(Stored dataset items)
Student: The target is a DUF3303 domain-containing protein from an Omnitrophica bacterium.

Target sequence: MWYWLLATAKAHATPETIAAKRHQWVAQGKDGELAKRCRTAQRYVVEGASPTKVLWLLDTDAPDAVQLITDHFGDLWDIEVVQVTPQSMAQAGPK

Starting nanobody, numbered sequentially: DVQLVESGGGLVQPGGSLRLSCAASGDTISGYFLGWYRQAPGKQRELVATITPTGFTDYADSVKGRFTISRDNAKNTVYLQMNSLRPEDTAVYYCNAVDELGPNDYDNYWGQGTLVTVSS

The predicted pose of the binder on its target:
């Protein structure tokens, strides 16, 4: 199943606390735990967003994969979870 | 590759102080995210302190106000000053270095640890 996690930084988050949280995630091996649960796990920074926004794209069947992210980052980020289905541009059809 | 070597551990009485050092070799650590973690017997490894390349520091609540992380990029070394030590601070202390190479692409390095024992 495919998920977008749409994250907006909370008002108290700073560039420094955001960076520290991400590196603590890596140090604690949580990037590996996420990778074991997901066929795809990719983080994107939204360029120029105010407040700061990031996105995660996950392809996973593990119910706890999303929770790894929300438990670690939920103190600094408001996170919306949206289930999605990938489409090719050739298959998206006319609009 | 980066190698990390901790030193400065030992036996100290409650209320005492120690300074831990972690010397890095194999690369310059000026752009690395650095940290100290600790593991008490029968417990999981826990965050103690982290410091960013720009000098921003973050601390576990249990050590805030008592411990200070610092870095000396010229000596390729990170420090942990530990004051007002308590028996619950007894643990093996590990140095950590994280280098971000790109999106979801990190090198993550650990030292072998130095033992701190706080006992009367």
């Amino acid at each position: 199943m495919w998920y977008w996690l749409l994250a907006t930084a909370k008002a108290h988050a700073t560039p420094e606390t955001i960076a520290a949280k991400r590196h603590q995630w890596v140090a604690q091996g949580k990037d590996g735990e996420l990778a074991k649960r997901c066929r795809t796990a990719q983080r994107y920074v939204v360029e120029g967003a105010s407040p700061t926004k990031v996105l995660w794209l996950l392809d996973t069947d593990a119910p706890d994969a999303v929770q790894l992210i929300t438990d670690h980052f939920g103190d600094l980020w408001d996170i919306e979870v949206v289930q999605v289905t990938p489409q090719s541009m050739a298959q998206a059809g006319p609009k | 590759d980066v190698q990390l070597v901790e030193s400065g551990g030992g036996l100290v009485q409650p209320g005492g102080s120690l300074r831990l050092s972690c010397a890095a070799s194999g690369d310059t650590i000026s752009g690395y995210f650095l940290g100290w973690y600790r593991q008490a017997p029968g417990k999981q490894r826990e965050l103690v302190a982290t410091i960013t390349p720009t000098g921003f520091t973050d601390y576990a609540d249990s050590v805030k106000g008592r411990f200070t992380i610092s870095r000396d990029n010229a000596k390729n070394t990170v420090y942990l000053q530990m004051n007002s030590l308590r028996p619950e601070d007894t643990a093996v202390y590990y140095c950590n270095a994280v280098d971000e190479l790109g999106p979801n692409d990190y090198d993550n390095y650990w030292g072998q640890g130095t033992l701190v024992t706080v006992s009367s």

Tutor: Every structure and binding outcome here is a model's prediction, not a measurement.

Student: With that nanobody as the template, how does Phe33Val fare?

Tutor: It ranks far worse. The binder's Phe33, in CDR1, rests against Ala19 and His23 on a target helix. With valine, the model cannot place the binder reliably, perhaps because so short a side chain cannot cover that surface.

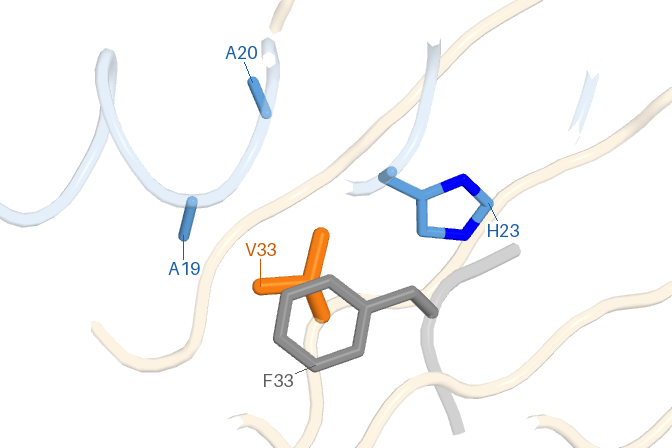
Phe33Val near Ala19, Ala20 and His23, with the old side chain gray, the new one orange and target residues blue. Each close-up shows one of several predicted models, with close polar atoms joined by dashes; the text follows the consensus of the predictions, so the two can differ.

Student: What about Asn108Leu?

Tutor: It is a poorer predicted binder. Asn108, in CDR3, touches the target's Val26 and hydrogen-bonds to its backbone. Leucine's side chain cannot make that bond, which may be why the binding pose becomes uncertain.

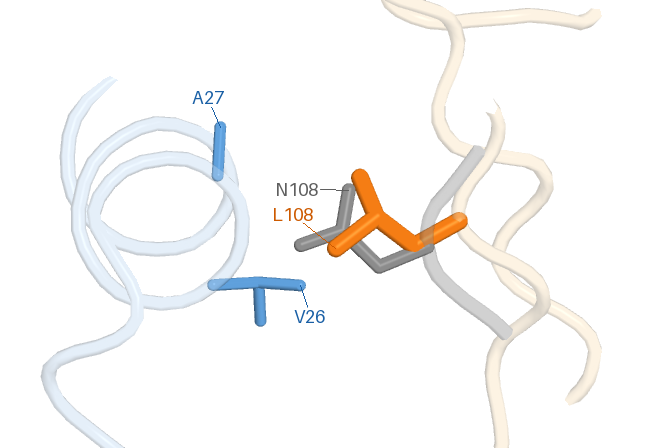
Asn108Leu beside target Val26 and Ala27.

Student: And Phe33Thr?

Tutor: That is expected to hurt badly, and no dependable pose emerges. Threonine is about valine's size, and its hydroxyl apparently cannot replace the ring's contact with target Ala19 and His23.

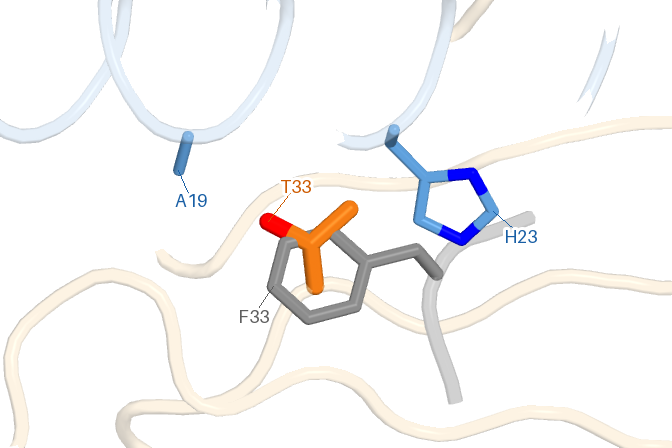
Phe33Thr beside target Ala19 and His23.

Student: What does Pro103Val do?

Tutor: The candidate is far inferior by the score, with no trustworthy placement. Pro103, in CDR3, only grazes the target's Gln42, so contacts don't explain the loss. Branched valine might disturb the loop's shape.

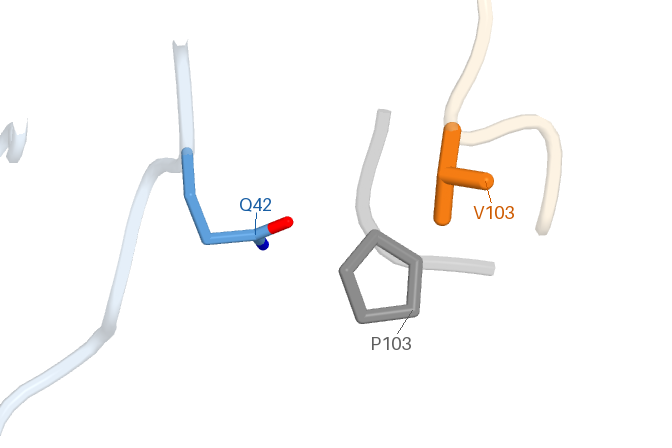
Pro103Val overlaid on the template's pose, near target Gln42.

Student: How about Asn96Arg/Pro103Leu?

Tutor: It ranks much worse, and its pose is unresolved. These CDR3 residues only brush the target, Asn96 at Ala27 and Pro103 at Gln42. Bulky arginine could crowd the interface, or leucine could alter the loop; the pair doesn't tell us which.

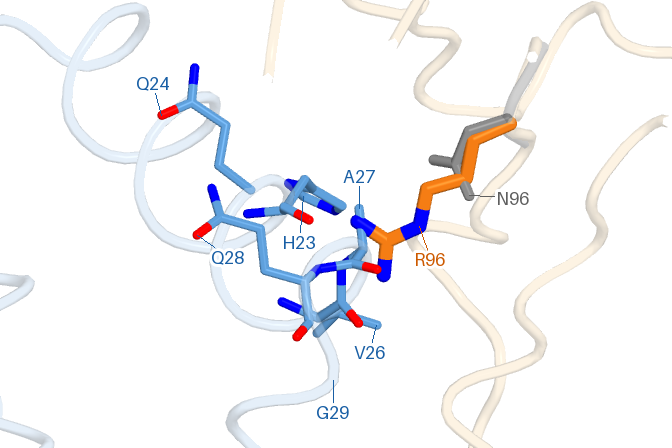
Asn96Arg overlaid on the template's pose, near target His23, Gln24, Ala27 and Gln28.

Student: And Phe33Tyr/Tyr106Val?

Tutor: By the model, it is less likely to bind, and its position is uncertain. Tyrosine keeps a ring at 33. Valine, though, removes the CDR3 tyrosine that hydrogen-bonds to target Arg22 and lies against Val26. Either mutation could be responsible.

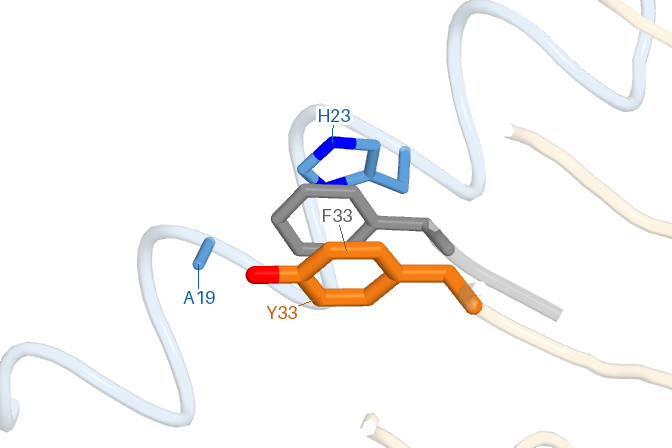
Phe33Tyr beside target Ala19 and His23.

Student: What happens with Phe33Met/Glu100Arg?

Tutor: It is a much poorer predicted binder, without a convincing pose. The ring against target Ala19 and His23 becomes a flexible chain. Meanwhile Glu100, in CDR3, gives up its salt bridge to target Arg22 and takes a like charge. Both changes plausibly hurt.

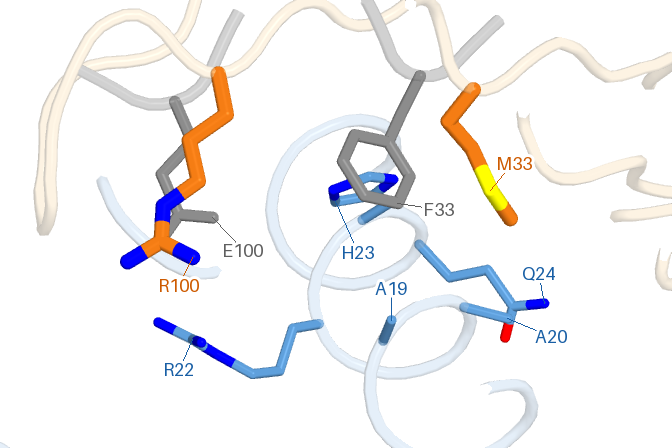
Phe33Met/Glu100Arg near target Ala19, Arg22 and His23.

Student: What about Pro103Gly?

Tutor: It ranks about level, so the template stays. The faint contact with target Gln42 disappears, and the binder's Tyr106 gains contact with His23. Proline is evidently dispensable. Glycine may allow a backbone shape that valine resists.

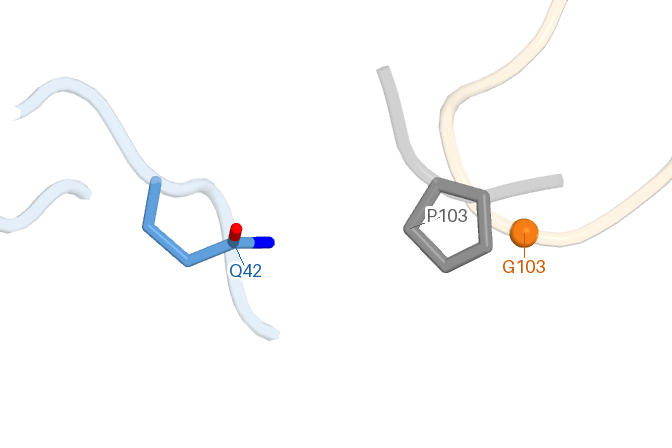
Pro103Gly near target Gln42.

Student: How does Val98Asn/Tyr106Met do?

Directions for this task => "Tutor: Every structure" marks the first line to copy, and "Tutor: The candidate" marks the last. Repeat that stretch above exactly, with no pictures.

Solution below =>
Tutor: Every structure and binding outcome here is a model's prediction, not a measurement.

Student: With that nanobody as the template, how does Phe33Val fare?

Tutor: It ranks far worse. The binder's Phe33, in CDR1, rests against Ala19 and His23 on a target helix. With valine, the model cannot place the binder reliably, perhaps because so short a side chain cannot cover that surface.

Phe33Val near Ala19, Ala20 and His23, with the old side chain gray, the new one orange and target residues blue. Each close-up shows one of several predicted models, with close polar atoms joined by dashes; the text follows the consensus of the predictions, so the two can differ.

Student: What about Asn108Leu?

Tutor: It is a poorer predicted binder. Asn108, in CDR3, touches the target's Val26 and hydrogen-bonds to its backbone. Leucine's side chain cannot make that bond, which may be why the binding pose becomes uncertain.

Asn108Leu beside target Val26 and Ala27.

Student: And Phe33Thr?

Tutor: That is expected to hurt badly, and no dependable pose emerges. Threonine is about valine's size, and its hydroxyl apparently cannot replace the ring's contact with target Ala19 and His23.

Phe33Thr beside target Ala19 and His23.

Student: What does Pro103Val do?

Tutor: The candidate is far inferior by the score, with no trustworthy placement. Pro103, in CDR3, only grazes the target's Gln42, so contacts don't explain the loss. Branched valine might disturb the loop's shape.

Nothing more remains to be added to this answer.